I am very impressed, never though it would be the whole department running evolutionary CA simulations. That's pretty cool indeed!

GPU backend is what any simulation field needs now, in my opinion. If properly prepared, sims could run orders of magnitude faster than usual CPU implementations. Two GTX1080ti in your home station could easily outperform CPU cluster - the raw power of 7168 parallel cores really rocks! So, if you run a lot of simulations, you would consider it as a serious option.

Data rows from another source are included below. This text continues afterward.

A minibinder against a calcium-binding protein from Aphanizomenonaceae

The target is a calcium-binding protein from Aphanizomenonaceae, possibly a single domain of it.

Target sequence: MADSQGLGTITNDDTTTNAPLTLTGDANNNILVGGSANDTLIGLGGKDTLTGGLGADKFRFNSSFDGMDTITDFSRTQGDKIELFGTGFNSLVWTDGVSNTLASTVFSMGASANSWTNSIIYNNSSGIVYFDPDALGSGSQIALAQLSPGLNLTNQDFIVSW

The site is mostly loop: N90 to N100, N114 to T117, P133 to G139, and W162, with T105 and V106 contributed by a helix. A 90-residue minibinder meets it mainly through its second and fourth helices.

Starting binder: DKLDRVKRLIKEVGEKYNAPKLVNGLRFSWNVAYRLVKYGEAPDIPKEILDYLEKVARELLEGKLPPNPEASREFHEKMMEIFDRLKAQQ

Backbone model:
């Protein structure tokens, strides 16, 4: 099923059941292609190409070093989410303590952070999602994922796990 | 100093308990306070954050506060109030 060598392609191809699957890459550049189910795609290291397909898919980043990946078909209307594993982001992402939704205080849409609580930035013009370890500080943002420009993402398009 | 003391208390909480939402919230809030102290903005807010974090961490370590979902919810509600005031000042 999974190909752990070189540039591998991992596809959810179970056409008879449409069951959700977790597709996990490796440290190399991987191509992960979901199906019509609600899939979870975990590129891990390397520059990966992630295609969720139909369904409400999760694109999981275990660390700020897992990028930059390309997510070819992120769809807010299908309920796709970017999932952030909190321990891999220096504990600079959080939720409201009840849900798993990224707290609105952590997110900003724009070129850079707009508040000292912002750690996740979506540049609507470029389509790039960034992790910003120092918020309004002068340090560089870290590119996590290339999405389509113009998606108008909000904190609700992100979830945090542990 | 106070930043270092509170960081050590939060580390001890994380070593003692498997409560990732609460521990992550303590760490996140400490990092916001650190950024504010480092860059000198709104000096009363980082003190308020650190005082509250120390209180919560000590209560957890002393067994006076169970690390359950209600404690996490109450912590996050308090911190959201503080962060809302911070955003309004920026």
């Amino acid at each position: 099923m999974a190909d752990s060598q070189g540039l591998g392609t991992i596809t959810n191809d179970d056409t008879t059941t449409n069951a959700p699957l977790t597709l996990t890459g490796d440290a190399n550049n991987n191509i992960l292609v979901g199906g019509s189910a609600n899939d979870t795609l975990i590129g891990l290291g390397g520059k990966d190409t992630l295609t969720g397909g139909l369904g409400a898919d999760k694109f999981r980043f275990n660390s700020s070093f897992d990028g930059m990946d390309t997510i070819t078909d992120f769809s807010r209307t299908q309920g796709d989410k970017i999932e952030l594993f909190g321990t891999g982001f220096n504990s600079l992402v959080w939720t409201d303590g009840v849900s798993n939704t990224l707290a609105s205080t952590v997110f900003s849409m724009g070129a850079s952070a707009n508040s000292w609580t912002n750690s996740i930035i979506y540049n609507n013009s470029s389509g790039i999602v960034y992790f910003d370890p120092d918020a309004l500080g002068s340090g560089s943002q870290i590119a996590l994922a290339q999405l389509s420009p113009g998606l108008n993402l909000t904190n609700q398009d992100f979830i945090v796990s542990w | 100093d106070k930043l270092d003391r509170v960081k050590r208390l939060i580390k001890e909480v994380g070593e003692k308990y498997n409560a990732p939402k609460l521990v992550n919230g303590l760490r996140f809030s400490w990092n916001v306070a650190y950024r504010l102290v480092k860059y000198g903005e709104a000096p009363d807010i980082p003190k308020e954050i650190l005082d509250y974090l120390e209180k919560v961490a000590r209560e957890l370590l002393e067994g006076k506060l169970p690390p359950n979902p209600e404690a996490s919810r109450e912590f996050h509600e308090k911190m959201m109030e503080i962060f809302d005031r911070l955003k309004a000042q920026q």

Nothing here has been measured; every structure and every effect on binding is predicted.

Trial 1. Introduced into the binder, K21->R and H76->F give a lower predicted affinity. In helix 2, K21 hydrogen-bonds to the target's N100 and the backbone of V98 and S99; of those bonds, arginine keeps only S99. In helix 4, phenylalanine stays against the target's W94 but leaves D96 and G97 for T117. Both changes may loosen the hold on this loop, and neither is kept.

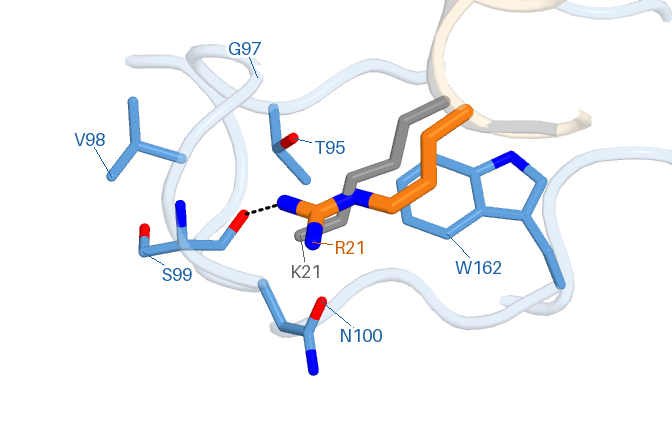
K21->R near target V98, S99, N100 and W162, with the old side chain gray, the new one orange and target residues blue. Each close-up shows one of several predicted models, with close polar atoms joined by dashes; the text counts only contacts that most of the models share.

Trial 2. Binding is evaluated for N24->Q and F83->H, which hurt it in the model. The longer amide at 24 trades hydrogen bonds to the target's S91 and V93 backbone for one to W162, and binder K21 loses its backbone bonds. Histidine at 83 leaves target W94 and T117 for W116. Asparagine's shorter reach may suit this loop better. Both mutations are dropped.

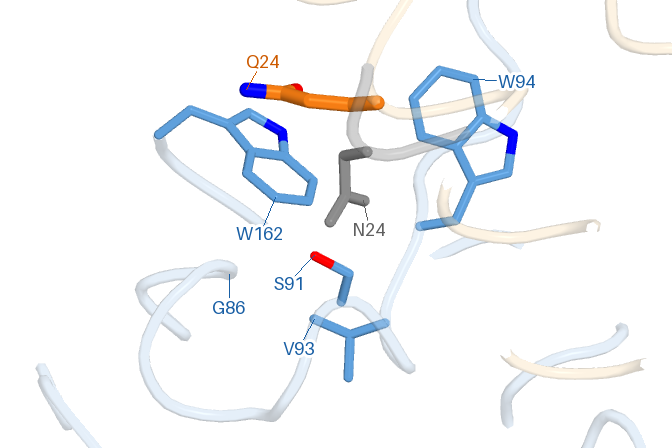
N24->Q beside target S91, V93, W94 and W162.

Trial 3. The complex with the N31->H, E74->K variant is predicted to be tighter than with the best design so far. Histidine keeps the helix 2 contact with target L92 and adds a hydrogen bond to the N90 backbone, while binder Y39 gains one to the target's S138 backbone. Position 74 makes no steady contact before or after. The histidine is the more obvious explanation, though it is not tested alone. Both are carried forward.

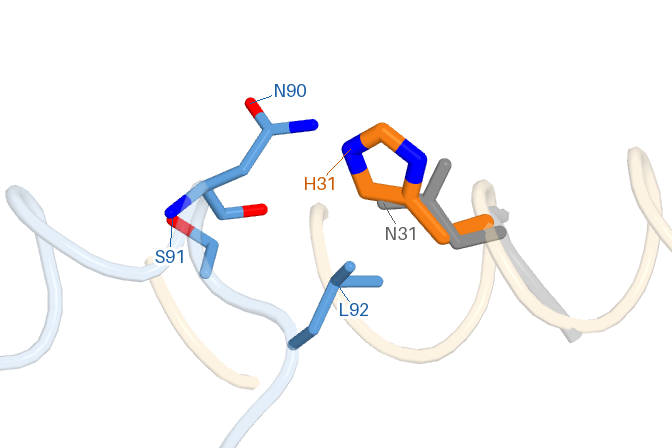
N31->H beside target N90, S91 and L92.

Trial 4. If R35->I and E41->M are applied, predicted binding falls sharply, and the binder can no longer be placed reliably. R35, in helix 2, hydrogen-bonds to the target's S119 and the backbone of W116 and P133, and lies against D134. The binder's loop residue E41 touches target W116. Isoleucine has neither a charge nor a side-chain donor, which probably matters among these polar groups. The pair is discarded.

Regarding Xentica, of course you are free to use it any way you like including commercial use, MIT license is very permissive. You can also fork the project and modify it as needed. But have to admit, the project is in very early state right now, a lot of features still have to be implemented in order to get it to mature level.

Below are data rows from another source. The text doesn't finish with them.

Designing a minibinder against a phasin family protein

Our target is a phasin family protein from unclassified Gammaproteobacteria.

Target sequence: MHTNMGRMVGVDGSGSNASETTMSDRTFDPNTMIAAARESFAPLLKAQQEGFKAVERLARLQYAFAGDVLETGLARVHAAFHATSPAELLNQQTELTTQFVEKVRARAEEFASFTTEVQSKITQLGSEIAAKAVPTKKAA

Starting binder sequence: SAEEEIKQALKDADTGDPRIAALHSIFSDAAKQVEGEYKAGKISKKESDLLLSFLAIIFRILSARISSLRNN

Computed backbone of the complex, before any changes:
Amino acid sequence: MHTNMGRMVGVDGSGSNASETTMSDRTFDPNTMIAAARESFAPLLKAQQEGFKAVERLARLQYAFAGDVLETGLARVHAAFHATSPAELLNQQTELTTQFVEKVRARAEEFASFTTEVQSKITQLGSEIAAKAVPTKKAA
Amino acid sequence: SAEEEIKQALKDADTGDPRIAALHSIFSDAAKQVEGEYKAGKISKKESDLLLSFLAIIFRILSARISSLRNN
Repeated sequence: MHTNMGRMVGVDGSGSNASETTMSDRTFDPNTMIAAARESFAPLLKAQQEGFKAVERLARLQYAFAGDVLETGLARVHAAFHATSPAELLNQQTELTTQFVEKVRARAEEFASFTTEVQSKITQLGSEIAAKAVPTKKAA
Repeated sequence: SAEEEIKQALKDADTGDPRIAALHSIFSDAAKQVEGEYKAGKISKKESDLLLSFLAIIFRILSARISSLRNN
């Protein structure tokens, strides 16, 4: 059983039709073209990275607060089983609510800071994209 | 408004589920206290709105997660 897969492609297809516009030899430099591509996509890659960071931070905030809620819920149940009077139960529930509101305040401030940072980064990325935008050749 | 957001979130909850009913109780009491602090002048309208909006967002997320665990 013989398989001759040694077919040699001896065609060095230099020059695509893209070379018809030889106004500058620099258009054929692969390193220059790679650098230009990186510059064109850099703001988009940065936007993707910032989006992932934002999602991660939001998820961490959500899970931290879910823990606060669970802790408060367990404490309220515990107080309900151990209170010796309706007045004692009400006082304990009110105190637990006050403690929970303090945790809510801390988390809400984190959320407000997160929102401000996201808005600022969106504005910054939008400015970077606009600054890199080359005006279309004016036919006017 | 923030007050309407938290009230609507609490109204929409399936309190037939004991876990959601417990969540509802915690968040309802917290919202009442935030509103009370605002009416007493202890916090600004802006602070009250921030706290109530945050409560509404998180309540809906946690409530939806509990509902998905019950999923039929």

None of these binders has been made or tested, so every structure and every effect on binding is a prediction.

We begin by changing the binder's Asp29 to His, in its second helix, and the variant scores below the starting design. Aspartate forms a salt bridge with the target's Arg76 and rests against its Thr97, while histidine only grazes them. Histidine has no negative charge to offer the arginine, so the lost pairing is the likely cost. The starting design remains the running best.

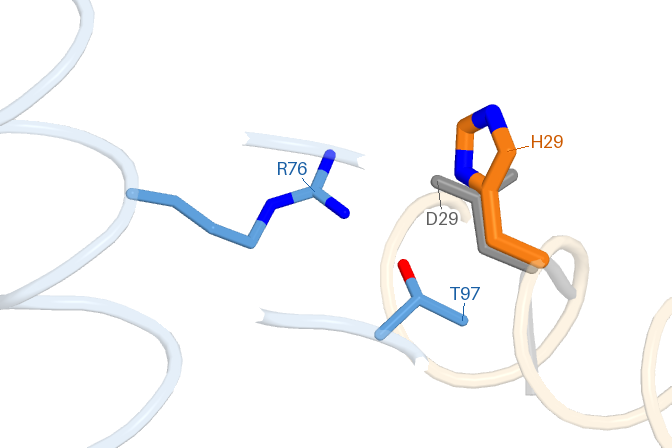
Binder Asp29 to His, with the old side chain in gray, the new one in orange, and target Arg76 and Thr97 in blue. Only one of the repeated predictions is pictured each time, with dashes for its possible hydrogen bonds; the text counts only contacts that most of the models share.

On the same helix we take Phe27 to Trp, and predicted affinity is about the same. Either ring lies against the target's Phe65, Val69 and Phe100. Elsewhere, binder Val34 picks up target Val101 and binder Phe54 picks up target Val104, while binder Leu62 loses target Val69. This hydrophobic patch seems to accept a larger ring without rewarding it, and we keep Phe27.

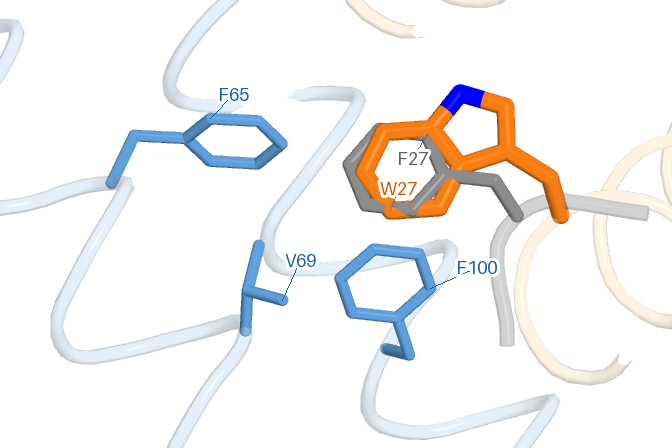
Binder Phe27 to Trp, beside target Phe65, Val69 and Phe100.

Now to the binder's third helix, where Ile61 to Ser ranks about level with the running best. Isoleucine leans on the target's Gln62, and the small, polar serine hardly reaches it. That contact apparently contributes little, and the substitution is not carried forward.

In the next version (0.2) I planned to focus on evolutionary stuff: genome as a cell property, randomly crossover it with neighbors, mutation, per-cell RNGs, etc. The main goal of 0.2 is to run EvoLife model built with Xentica, but really it would end in much more tools for building a wide range of evolutionary models. And it's already multidimensional ;)

So, the scenario you described will be very possible to implement in 0.2 using out-of-box features. The only exception is two neighborhoods at the same time. You must stick to the one only. In example, if the first neighborhood is the subset of second one, you choose the larger one. But there is a catch, large neighborhood may slow the whole simulation significantly, and also model will eat more RAM proportionally to the number of neighbors. My advise here is to think about possible workaround in model logic, and try to reach the same behavior using closest neighborhood only. One possible solution is to use "delayed division". When ready to divide, the cell passing "readiness" flag (along with genome) to a random neighbor. If neighbor is empty, new cell is born there, otherwise it's passing flag to another random neighbor. Or you can use some incrementing counter instead of flag, and let the cell be born only when it reach a threshold. Then what you get, is randomly "wandering" seeds of the new cells.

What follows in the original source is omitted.